→ **TASK OBJECTIVE**
The answer must consist only of the lines in the records below from the line with "Tryptophan in place of Gln36, beside" to the line with "## The salt", both included, copied word for word with every picture left out.
-=-=-=-=-
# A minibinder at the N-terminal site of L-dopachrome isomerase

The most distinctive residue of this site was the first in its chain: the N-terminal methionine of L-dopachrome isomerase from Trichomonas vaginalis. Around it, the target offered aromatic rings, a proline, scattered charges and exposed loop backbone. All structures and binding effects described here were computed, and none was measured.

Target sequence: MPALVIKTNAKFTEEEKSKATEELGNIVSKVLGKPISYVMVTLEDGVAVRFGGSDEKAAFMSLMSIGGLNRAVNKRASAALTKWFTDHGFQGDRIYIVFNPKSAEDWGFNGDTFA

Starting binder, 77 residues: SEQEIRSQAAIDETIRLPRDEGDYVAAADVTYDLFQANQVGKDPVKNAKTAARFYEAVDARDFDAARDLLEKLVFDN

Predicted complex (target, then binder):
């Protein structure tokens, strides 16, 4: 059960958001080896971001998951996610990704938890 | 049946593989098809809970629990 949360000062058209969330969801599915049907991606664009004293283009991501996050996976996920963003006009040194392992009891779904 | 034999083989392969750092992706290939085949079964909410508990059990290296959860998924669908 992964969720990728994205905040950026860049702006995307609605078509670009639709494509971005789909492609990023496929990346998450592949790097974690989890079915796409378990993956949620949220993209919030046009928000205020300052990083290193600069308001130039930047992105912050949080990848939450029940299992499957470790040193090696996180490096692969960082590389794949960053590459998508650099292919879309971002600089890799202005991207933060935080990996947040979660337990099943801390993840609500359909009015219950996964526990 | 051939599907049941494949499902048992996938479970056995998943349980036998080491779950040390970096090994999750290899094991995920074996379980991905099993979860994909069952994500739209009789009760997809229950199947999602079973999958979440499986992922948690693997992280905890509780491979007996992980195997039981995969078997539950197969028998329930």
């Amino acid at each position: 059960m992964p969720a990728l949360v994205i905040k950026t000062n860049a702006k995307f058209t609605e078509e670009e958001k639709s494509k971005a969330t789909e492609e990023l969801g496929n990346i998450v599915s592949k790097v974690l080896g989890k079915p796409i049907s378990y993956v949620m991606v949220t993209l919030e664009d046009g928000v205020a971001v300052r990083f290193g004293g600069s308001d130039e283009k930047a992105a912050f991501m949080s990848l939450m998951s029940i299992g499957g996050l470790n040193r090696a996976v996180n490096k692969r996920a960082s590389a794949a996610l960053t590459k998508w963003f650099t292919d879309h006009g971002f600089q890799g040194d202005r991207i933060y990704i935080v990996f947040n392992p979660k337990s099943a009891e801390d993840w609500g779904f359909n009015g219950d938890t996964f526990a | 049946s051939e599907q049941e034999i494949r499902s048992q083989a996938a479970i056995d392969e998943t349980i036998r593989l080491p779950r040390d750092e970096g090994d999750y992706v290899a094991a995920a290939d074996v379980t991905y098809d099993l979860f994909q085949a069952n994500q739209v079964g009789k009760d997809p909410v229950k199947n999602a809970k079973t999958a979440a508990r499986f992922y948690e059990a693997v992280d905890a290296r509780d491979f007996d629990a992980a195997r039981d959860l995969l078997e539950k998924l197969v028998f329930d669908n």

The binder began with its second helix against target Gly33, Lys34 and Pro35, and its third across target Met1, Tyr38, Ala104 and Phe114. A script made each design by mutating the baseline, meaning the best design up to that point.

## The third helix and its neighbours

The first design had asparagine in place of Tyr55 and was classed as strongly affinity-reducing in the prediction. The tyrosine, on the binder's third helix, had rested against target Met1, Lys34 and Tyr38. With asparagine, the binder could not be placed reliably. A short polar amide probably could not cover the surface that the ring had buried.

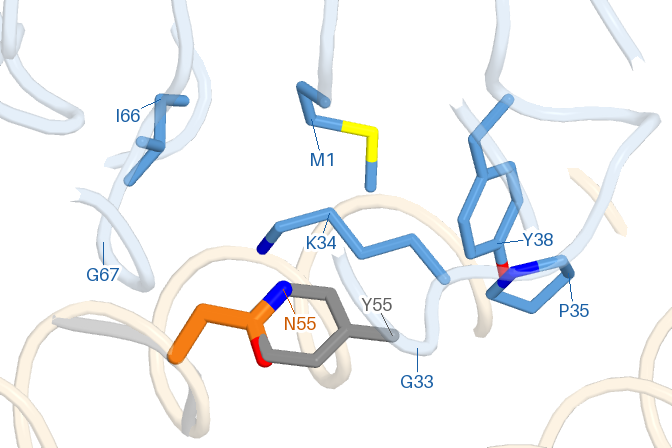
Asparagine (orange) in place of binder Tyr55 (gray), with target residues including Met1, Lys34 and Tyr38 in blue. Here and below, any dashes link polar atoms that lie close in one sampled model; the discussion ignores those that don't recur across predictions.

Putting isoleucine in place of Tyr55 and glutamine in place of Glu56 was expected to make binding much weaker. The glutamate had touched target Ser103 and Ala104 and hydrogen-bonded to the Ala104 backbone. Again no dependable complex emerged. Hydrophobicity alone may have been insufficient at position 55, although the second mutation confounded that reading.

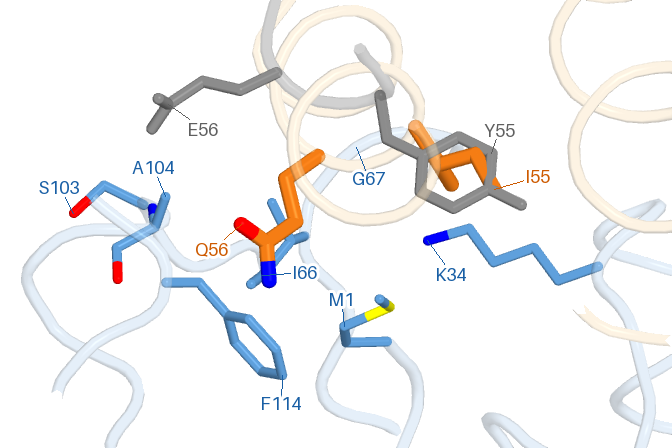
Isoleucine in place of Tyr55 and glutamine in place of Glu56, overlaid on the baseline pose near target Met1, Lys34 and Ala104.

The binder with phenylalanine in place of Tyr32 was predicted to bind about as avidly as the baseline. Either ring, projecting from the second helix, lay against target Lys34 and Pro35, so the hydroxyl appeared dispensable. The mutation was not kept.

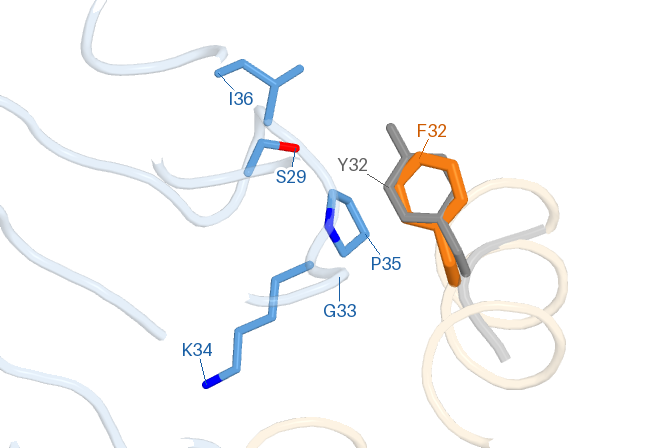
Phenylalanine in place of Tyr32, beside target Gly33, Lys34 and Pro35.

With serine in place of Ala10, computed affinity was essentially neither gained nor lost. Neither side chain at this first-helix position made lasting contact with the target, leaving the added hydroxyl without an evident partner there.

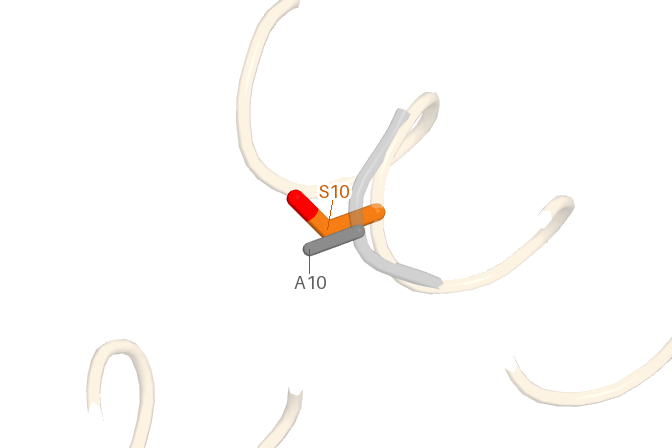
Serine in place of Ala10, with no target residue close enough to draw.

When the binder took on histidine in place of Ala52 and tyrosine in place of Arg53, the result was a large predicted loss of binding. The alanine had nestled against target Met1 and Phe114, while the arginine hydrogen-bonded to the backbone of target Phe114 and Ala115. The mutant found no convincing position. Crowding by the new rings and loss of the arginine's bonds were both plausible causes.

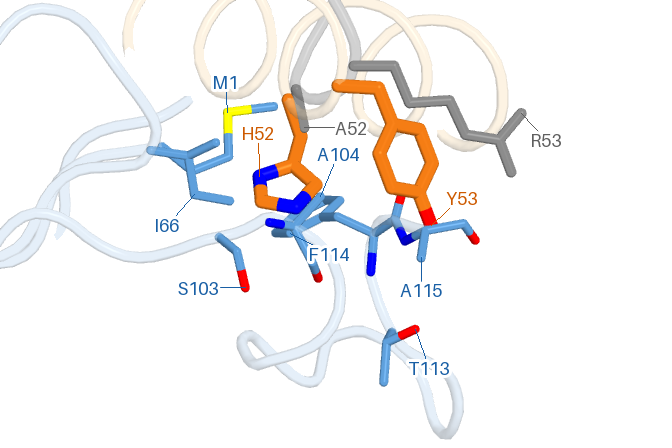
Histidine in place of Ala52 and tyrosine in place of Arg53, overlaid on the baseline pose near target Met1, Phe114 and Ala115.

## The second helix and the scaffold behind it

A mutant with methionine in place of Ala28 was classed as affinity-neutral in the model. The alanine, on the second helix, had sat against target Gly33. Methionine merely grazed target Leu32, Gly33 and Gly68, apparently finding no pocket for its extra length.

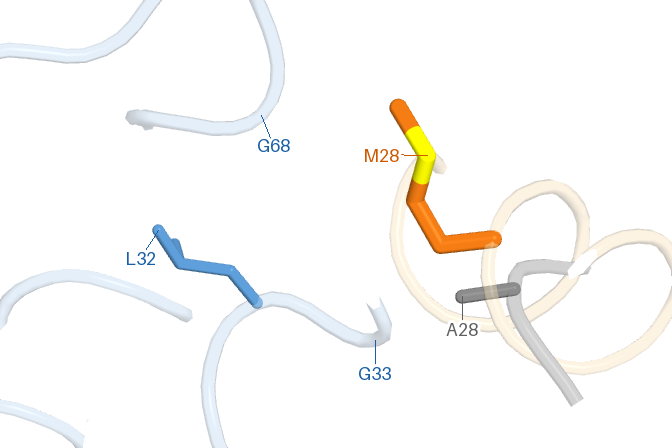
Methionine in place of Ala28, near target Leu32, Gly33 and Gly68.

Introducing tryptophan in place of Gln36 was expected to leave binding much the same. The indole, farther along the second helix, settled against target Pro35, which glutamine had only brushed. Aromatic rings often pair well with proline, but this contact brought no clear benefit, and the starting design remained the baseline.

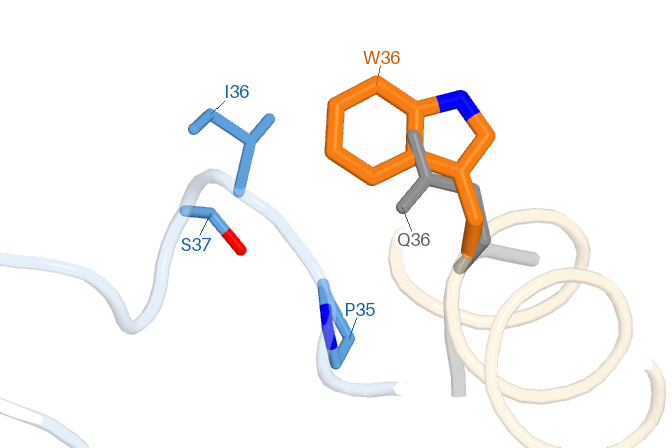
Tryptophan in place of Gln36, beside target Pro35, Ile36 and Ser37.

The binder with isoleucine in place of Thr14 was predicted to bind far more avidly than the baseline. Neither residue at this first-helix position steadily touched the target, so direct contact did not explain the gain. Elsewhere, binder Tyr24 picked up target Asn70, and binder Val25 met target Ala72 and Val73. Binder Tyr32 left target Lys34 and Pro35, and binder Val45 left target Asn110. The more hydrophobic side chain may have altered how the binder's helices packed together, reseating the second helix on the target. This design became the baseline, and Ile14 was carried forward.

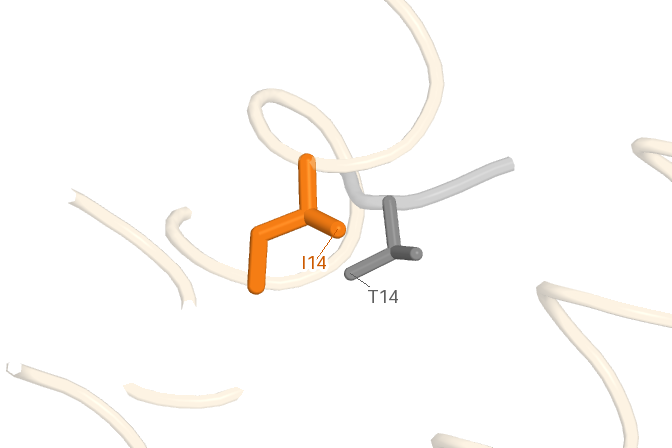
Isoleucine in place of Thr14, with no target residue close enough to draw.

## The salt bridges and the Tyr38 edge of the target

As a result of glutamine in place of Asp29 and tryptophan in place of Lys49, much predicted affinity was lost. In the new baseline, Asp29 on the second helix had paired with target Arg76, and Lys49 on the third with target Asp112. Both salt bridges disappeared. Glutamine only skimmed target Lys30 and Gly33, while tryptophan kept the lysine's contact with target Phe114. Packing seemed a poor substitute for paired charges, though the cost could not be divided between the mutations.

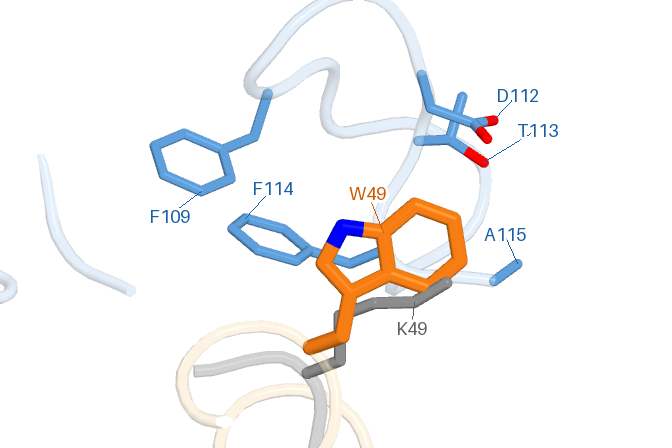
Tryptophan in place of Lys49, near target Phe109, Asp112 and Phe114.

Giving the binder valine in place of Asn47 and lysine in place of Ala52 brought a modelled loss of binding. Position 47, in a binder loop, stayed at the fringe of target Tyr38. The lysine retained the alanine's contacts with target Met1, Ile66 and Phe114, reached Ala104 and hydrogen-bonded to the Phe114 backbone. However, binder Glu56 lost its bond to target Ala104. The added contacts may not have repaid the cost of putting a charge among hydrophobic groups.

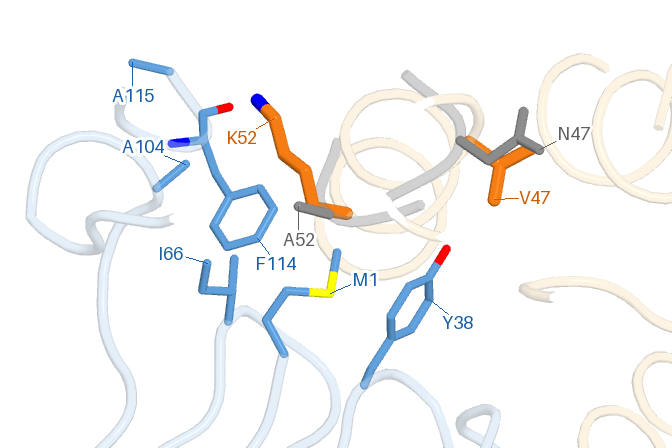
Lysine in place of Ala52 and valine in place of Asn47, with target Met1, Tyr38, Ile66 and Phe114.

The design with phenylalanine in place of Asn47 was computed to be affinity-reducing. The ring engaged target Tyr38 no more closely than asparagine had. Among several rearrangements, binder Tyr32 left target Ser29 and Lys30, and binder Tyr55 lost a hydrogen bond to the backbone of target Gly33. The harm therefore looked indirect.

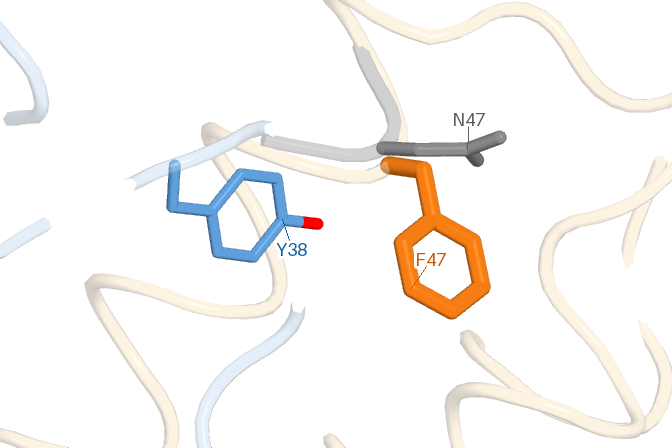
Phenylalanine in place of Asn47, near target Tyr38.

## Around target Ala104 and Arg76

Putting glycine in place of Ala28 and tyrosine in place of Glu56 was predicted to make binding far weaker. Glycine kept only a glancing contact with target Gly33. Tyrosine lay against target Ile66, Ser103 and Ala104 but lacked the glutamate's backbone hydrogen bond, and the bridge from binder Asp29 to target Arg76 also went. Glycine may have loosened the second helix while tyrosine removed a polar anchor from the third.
-=-=-=-=-
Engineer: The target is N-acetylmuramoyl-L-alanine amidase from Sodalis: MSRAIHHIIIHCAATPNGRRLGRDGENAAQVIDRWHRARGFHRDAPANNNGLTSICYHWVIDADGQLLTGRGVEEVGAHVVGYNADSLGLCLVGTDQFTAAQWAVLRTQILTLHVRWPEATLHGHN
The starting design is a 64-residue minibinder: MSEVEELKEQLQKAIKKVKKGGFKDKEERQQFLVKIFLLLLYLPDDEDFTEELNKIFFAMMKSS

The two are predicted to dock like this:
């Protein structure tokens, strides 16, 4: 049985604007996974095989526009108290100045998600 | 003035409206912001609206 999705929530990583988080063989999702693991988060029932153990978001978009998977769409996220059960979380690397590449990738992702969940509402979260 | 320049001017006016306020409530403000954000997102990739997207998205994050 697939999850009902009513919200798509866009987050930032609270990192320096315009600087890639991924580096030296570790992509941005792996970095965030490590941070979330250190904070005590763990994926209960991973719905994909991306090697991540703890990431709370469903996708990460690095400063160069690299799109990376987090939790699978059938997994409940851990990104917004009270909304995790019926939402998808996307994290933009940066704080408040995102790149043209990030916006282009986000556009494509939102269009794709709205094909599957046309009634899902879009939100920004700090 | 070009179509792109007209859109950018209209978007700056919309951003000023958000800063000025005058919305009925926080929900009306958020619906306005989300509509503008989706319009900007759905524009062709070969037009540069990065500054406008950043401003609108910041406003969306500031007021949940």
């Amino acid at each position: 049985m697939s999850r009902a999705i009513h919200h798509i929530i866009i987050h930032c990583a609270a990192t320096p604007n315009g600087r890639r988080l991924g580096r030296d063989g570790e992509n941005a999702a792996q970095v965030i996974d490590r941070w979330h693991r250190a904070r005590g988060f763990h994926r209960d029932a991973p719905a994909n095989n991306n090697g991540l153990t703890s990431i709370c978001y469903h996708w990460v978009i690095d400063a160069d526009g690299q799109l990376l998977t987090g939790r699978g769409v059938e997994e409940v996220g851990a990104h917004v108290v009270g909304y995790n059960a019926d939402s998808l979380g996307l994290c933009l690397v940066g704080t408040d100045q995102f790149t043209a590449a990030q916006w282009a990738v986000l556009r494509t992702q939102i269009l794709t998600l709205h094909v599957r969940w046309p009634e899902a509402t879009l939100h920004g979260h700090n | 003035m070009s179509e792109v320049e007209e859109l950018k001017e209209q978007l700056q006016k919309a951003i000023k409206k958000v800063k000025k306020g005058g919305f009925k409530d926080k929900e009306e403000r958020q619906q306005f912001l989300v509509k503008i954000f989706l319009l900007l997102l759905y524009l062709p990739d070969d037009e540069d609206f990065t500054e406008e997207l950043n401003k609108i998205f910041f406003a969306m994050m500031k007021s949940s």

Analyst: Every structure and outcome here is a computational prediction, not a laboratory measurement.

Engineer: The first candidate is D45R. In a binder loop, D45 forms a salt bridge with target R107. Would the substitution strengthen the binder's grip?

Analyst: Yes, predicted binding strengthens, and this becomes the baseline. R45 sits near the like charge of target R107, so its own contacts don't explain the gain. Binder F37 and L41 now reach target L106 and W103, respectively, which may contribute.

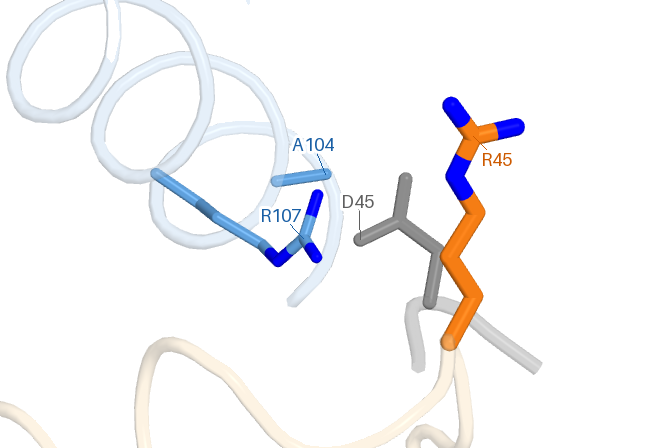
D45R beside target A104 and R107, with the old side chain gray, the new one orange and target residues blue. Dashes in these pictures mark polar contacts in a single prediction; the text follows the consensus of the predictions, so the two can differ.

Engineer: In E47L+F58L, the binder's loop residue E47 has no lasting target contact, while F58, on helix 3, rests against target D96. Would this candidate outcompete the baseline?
-=-=-=-=-
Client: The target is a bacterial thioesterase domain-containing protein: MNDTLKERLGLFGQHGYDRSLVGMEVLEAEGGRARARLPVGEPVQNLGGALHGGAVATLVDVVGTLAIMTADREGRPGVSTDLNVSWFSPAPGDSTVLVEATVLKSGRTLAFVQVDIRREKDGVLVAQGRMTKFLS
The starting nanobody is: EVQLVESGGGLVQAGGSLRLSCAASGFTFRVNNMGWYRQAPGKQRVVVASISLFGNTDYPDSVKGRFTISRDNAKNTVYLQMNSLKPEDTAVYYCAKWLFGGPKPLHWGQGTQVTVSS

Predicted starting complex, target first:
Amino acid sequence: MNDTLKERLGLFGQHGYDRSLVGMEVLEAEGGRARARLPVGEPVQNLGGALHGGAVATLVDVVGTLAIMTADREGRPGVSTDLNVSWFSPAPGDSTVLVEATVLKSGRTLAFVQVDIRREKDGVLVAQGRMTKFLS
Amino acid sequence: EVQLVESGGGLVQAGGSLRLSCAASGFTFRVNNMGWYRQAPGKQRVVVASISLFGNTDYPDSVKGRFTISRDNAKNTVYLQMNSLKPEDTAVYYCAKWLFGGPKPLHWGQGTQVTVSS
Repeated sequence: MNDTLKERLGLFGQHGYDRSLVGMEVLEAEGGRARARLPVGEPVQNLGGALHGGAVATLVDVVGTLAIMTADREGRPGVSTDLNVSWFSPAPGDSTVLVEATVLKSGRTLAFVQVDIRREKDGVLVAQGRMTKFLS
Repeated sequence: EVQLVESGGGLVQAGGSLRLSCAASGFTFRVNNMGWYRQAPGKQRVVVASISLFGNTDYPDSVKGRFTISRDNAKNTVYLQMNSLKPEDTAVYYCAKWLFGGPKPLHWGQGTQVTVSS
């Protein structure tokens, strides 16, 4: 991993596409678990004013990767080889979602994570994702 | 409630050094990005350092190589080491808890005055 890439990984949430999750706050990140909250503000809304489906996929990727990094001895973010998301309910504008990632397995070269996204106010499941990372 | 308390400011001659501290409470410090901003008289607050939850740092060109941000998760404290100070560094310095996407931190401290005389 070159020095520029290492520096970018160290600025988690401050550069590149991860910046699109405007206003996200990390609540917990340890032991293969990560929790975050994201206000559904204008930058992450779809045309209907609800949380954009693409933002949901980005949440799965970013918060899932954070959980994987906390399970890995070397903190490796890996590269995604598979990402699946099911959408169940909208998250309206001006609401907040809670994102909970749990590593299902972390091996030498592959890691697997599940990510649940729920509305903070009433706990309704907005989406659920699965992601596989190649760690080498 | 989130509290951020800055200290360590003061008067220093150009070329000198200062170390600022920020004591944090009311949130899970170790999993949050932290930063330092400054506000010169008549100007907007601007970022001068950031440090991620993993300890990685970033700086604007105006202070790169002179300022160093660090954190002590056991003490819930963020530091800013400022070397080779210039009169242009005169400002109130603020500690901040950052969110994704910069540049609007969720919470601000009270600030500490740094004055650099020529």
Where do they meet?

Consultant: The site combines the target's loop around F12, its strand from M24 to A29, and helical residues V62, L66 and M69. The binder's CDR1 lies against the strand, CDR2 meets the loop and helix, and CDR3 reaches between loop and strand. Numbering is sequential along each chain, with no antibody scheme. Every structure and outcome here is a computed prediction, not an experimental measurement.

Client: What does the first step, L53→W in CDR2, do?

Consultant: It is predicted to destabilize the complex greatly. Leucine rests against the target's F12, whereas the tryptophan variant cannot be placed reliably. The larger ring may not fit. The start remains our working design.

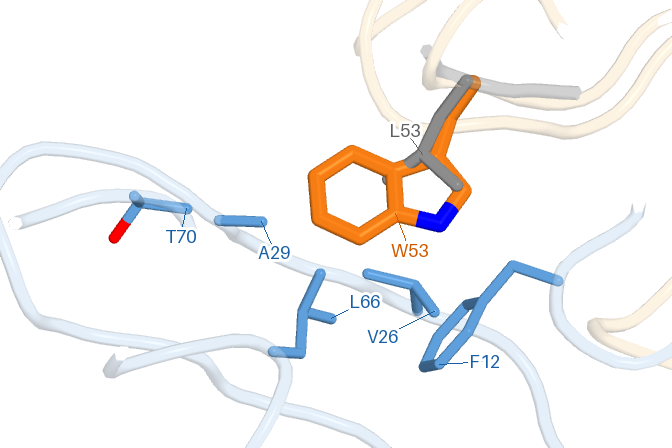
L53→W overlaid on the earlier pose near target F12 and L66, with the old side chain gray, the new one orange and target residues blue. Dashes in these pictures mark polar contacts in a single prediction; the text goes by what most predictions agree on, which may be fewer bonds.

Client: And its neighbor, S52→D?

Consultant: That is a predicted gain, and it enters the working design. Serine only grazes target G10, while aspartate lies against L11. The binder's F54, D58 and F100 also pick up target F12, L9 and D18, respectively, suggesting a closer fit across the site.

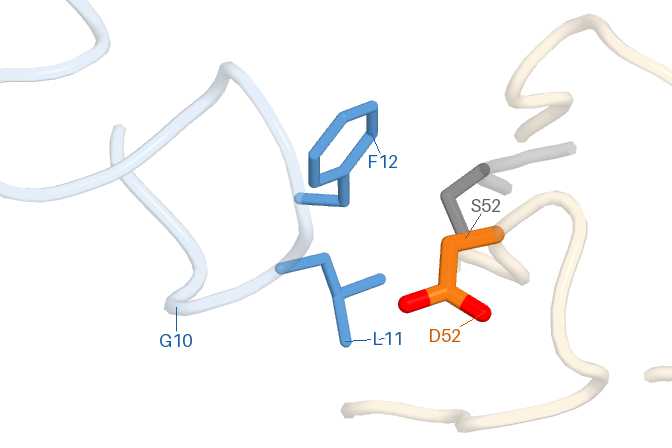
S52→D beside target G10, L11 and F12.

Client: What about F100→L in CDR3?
-=-=-=-=-
→ **SOLVED EXERCISE**
Tryptophan in place of Gln36, beside target Pro35, Ile36 and Ser37.

The binder with isoleucine in place of Thr14 was predicted to bind far more avidly than the baseline. Neither residue at this first-helix position steadily touched the target, so direct contact did not explain the gain. Elsewhere, binder Tyr24 picked up target Asn70, and binder Val25 met target Ala72 and Val73. Binder Tyr32 left target Lys34 and Pro35, and binder Val45 left target Asn110. The more hydrophobic side chain may have altered how the binder's helices packed together, reseating the second helix on the target. This design became the baseline, and Ile14 was carried forward.

Isoleucine in place of Thr14, with no target residue close enough to draw.

## The salt bridges and the Tyr38 edge of the target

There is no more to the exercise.